Task directions |
Show every line of the data that contains the string "does".

::::::::::

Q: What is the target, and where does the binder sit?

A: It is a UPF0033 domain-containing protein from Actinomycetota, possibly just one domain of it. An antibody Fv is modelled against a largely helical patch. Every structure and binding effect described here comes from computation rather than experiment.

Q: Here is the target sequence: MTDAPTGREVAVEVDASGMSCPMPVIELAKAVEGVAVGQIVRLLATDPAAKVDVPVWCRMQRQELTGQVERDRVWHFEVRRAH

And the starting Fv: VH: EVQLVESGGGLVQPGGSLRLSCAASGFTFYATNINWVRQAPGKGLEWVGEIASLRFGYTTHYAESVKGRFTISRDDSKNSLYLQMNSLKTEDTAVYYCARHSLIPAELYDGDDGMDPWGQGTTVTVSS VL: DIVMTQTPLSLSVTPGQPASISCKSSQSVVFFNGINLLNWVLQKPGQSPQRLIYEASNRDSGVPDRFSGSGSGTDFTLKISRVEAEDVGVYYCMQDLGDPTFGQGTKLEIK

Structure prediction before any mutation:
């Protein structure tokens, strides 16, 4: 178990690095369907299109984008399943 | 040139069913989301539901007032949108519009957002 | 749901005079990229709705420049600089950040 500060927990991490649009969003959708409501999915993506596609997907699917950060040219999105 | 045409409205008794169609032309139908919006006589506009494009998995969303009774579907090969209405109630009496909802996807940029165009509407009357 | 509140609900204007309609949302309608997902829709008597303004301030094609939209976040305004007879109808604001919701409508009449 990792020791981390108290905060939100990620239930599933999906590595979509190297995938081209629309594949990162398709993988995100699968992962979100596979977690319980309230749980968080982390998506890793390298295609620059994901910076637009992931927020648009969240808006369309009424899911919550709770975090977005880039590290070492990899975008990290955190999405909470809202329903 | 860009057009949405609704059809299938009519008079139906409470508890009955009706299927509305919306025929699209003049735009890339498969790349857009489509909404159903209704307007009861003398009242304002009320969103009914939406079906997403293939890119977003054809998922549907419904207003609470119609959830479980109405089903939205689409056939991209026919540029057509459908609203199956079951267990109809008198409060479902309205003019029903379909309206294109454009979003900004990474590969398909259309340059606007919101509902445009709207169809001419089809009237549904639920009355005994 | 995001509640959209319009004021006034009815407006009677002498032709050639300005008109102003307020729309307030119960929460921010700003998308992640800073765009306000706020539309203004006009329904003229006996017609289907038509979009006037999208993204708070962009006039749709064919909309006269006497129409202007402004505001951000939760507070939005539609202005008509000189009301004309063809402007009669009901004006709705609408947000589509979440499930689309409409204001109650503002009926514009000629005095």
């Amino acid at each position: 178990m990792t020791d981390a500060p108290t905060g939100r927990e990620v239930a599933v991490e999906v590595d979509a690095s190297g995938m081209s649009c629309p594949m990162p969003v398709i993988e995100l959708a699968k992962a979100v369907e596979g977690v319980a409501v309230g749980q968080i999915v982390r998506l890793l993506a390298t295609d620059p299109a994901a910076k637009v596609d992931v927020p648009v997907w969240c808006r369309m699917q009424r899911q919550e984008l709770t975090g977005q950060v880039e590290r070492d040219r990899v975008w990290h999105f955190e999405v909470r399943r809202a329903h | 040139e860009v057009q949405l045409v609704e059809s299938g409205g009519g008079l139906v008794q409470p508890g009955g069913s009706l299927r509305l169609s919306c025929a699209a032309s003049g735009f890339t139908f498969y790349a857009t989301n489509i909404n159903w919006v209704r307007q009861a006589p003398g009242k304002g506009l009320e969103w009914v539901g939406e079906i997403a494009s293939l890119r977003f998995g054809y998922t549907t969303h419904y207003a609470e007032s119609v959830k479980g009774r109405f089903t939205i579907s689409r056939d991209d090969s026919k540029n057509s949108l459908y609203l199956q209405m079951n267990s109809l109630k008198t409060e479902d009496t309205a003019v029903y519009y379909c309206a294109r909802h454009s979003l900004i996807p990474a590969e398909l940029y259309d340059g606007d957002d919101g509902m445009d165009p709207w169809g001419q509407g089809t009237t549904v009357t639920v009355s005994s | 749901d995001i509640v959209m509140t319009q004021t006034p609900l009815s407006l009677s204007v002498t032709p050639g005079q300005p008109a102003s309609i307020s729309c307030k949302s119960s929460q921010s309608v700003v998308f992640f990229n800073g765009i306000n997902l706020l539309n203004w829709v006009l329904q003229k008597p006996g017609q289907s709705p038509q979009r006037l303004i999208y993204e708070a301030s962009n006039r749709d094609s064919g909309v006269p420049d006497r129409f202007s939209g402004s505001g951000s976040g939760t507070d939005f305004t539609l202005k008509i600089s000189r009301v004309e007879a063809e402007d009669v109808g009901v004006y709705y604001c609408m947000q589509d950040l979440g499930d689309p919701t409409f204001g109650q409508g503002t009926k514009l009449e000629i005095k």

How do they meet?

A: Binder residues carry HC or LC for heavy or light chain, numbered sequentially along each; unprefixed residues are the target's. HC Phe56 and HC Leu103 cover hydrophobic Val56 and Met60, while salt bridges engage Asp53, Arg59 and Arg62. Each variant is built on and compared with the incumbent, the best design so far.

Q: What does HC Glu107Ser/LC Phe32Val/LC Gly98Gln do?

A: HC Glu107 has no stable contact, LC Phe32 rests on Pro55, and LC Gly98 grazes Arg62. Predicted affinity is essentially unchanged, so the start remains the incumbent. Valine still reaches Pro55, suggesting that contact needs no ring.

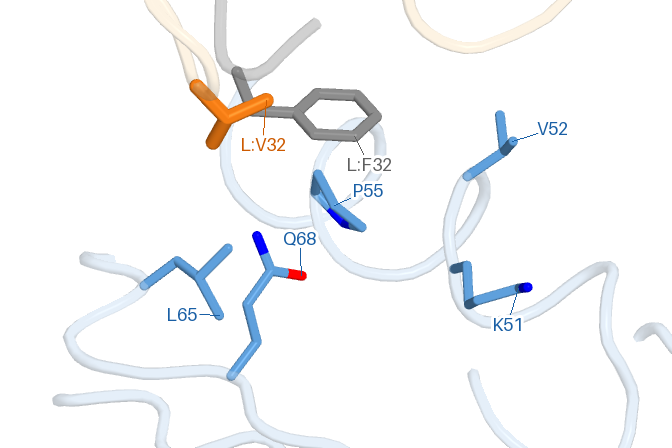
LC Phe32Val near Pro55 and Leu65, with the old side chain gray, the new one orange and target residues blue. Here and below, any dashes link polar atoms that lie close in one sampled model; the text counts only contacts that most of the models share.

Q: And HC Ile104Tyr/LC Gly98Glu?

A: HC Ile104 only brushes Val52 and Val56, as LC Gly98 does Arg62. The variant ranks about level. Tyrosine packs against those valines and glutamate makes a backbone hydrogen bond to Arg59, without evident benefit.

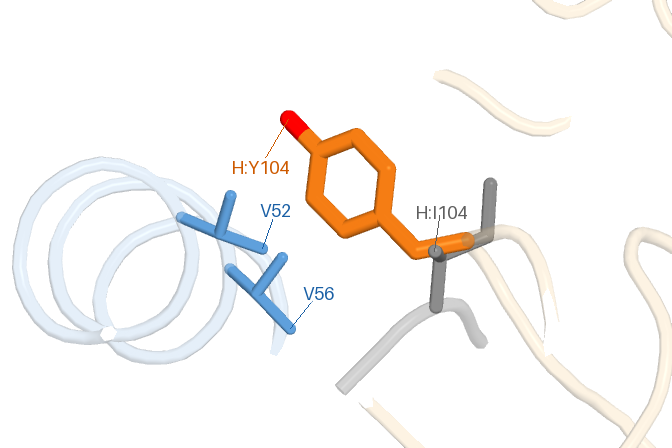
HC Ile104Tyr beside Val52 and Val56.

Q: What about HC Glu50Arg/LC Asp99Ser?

::::::::::

Exercise result |
Q: What is the target, and where does the binder sit?
Q: What does HC Glu107Ser/LC Phe32Val/LC Gly98Gln do?
A: HC Ile104 only brushes Val52 and Val56, as LC Gly98 does Arg62. The variant ranks about level. Tyrosine packs against those valines and glutamate makes a backbone hydrogen bond to Arg59, without evident benefit.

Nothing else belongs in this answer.